- What to work on: Show every line from the data below that includes "antibody".

- Records for processing:
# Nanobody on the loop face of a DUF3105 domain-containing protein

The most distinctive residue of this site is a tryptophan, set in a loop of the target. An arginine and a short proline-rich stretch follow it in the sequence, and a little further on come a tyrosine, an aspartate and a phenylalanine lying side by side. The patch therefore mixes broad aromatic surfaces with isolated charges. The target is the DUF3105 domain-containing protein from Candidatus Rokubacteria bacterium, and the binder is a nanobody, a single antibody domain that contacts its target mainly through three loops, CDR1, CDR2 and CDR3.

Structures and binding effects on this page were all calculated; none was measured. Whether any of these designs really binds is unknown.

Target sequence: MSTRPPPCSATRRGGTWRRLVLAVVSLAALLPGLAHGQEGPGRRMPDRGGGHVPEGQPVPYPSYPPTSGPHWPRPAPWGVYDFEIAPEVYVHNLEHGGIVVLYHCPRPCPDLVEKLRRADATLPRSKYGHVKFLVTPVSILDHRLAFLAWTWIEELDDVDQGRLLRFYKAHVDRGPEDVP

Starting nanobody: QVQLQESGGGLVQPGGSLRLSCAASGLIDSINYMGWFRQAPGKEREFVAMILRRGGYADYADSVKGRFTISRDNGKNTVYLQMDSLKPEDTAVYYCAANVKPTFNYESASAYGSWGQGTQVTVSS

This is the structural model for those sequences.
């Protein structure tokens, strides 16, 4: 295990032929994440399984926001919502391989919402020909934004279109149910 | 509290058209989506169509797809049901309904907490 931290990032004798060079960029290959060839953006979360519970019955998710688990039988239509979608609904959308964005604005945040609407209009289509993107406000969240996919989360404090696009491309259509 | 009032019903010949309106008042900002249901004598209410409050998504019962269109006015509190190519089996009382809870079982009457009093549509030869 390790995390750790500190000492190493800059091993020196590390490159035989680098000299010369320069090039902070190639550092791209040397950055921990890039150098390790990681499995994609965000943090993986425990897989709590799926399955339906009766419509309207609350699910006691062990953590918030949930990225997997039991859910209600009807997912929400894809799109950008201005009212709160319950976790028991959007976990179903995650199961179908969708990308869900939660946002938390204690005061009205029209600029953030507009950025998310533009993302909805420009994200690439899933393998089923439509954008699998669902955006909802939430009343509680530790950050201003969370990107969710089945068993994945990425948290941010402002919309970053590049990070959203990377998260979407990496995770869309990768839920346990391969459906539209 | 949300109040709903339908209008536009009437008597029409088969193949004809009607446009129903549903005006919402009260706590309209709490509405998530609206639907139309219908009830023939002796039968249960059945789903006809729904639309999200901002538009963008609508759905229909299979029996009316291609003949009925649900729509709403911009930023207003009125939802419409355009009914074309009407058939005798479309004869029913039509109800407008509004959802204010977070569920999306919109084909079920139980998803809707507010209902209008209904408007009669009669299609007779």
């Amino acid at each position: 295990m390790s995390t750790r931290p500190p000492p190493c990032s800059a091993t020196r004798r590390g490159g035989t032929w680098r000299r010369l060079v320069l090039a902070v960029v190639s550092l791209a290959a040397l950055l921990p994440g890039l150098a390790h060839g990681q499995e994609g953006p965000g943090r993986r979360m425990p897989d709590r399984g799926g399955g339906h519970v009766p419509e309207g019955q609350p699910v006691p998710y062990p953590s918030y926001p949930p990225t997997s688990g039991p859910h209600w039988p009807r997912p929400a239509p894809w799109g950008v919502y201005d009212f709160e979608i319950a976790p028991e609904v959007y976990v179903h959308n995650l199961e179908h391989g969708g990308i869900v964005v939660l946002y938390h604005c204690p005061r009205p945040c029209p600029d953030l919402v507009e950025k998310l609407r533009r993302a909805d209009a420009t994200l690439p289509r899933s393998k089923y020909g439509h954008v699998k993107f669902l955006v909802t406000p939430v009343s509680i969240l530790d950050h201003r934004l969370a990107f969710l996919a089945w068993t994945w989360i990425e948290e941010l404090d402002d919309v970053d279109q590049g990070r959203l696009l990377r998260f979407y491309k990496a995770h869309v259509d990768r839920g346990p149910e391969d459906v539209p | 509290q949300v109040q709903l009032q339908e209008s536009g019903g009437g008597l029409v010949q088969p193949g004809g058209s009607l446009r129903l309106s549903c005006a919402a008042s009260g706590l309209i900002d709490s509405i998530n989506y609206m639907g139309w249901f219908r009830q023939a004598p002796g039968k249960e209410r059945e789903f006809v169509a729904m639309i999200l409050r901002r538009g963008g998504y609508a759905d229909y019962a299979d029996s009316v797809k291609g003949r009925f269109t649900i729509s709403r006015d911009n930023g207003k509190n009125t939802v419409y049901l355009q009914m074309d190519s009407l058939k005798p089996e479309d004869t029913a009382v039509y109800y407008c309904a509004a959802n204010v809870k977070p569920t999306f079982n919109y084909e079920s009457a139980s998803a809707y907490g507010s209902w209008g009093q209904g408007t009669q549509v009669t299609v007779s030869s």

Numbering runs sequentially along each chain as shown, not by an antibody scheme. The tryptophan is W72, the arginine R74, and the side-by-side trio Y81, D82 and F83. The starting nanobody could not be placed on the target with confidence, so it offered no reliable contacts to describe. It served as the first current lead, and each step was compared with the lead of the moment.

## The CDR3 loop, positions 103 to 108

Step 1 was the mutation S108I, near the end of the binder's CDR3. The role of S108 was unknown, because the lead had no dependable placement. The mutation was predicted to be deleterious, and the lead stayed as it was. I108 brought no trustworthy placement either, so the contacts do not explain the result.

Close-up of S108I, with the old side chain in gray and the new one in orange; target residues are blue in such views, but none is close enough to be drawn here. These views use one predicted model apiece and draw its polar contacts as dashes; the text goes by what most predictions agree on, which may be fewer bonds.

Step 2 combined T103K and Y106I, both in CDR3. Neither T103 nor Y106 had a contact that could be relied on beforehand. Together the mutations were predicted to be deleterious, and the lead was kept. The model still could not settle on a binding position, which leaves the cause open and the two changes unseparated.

- Answer section:
The most distinctive residue of this site is a tryptophan, set in a loop of the target. An arginine and a short proline-rich stretch follow it in the sequence, and a little further on come a tyrosine, an aspartate and a phenylalanine lying side by side. The patch therefore mixes broad aromatic surfaces with isolated charges. The target is the DUF3105 domain-containing protein from Candidatus Rokubacteria bacterium, and the binder is a nanobody, a single antibody domain that contacts its target mainly through three loops, CDR1, CDR2 and CDR3.
Numbering runs sequentially along each chain as shown, not by an antibody scheme. The tryptophan is W72, the arginine R74, and the side-by-side trio Y81, D82 and F83. The starting nanobody could not be placed on the target with confidence, so it offered no reliable contacts to describe. It served as the first current lead, and each step was compared with the lead of the moment.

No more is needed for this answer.